> [EXTRACTED MATERIAL]:
== Segment start ==

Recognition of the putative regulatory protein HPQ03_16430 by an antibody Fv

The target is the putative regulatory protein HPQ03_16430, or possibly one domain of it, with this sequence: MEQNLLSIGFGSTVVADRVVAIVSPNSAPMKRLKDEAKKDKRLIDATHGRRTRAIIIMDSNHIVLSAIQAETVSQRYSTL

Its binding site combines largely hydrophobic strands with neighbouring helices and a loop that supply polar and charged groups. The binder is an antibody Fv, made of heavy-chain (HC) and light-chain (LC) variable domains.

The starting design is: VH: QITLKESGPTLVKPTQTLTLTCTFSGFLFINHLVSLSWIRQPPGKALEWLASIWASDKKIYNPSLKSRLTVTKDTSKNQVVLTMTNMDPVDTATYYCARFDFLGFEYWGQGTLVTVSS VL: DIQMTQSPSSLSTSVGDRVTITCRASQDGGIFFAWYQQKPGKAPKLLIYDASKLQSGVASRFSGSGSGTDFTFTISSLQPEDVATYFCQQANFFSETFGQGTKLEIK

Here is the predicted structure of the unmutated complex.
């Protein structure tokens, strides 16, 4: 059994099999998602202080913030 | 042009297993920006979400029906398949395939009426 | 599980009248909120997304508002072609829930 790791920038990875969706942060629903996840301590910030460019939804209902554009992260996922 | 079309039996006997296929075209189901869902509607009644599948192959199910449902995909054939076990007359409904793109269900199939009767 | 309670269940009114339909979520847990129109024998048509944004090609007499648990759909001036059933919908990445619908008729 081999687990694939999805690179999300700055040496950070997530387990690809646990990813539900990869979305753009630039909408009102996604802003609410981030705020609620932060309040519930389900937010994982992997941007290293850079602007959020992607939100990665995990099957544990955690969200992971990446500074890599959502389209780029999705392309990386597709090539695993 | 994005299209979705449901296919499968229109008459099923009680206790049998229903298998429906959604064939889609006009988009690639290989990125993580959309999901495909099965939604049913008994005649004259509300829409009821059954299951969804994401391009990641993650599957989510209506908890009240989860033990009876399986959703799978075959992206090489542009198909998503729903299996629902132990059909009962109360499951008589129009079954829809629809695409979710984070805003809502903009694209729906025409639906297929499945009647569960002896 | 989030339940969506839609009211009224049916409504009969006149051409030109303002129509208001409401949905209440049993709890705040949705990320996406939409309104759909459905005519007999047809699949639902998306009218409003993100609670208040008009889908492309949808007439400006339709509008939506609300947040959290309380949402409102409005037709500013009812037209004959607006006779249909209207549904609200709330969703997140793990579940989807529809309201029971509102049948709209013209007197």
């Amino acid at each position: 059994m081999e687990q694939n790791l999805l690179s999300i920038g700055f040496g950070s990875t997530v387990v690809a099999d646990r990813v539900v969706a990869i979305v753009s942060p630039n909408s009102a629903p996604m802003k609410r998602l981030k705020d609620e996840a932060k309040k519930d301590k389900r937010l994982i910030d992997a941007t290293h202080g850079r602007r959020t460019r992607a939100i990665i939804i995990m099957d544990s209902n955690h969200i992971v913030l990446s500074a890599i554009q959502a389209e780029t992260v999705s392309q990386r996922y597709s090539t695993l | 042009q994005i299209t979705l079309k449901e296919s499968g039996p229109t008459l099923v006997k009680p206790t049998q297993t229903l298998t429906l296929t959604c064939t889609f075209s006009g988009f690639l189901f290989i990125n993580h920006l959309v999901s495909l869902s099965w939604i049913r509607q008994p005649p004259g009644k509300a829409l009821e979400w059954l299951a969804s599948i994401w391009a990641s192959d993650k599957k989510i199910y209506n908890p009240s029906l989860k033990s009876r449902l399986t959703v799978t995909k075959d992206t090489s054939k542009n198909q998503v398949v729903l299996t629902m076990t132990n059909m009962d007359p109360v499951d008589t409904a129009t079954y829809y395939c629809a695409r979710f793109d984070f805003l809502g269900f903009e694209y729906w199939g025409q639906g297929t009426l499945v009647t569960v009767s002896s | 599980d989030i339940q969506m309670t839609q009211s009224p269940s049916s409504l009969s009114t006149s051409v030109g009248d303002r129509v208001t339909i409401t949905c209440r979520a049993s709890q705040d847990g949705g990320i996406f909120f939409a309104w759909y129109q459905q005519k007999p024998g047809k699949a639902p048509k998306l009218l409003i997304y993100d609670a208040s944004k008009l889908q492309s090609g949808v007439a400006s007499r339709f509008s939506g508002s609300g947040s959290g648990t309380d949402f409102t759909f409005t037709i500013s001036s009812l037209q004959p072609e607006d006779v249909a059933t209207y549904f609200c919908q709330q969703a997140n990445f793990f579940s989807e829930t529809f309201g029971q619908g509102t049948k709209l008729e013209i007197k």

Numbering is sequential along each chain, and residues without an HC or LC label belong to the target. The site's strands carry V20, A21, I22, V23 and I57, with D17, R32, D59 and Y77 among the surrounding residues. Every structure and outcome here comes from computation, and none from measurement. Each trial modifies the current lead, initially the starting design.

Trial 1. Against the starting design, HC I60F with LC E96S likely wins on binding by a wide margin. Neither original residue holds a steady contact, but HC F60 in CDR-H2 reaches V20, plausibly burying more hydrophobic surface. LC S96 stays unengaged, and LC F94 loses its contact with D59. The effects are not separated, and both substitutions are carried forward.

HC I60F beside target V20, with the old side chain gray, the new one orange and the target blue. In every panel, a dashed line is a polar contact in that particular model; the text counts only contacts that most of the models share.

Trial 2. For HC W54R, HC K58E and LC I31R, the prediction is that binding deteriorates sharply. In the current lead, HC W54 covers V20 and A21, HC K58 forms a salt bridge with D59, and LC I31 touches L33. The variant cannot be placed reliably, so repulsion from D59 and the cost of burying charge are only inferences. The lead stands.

== Segment end ==
== Segment start ==

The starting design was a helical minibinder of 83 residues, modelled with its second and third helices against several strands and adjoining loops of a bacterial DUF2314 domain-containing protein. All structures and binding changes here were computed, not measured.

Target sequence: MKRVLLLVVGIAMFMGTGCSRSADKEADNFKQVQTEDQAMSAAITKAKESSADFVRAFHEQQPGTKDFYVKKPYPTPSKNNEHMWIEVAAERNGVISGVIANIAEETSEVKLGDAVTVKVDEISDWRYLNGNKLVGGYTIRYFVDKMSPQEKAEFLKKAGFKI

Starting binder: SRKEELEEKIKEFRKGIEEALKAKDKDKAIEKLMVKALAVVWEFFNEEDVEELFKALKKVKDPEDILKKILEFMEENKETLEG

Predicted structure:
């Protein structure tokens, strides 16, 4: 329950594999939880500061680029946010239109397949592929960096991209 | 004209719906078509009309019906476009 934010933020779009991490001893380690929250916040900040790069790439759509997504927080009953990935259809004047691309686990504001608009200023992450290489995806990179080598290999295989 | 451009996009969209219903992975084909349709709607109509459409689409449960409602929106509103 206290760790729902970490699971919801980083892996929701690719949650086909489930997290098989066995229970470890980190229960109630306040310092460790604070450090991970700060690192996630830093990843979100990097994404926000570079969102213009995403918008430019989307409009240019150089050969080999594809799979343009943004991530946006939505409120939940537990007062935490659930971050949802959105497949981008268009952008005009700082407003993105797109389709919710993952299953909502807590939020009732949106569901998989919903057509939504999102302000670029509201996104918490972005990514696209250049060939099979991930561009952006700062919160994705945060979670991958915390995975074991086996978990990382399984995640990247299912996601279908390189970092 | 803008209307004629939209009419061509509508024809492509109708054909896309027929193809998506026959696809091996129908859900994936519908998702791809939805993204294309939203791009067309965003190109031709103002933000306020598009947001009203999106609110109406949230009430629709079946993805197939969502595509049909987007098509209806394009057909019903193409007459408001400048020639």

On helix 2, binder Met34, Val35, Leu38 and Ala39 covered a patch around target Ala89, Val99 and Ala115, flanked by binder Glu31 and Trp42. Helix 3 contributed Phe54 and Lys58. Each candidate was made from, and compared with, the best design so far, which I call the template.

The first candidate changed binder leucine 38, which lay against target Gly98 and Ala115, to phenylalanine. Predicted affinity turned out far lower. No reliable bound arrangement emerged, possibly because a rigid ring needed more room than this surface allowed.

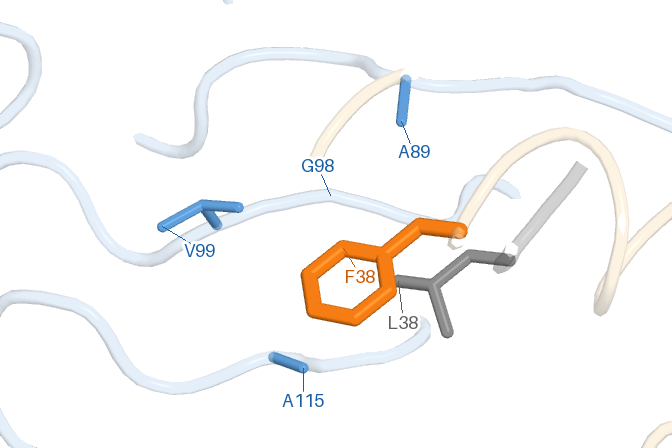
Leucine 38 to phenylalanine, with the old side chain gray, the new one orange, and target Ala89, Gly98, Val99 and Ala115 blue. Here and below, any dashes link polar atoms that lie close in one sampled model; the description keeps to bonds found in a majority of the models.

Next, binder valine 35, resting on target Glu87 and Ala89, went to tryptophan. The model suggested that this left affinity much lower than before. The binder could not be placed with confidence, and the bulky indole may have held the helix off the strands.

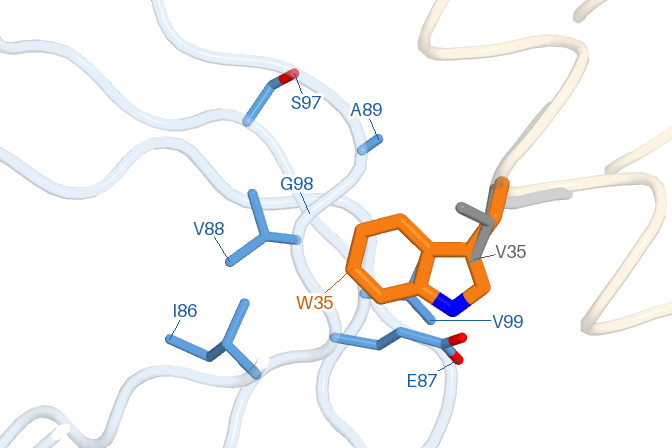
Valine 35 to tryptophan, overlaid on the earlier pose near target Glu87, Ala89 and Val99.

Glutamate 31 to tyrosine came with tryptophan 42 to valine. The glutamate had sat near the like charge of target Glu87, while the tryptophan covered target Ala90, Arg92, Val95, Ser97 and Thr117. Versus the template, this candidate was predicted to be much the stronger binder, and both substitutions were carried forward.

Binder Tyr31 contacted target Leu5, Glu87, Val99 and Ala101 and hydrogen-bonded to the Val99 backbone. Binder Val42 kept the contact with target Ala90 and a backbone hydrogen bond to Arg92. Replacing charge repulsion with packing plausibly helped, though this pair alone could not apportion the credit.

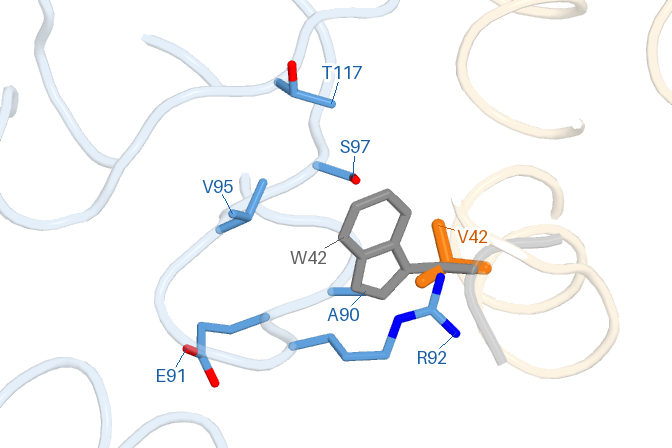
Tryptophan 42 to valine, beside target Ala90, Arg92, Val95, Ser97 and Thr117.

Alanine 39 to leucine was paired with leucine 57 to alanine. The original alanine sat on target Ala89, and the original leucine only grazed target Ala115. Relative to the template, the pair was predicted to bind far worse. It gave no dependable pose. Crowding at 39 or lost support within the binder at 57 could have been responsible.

== Segment end ==

> [WORK TO COMPLETE]: Excerpt from the records above: set down only the lines from the one that contains "Glutamate 31 to" through the one that contains "Alanine 39 to", inclusive, word for word. Pictures stay out.

> [ANSWER SPACE]:
Glutamate 31 to tyrosine came with tryptophan 42 to valine. The glutamate had sat near the like charge of target Glu87, while the tryptophan covered target Ala90, Arg92, Val95, Ser97 and Thr117. Versus the template, this candidate was predicted to be much the stronger binder, and both substitutions were carried forward.

Binder Tyr31 contacted target Leu5, Glu87, Val99 and Ala101 and hydrogen-bonded to the Val99 backbone. Binder Val42 kept the contact with target Ala90 and a backbone hydrogen bond to Arg92. Replacing charge repulsion with packing plausibly helped, though this pair alone could not apportion the credit.

Tryptophan 42 to valine, beside target Ala90, Arg92, Val95, Ser97 and Thr117.

Alanine 39 to leucine was paired with leucine 57 to alanine. The original alanine sat on target Ala89, and the original leucine only grazed target Ala115. Relative to the template, the pair was predicted to bind far worse. It gave no dependable pose. Crowding at 39 or lost support within the binder at 57 could have been responsible.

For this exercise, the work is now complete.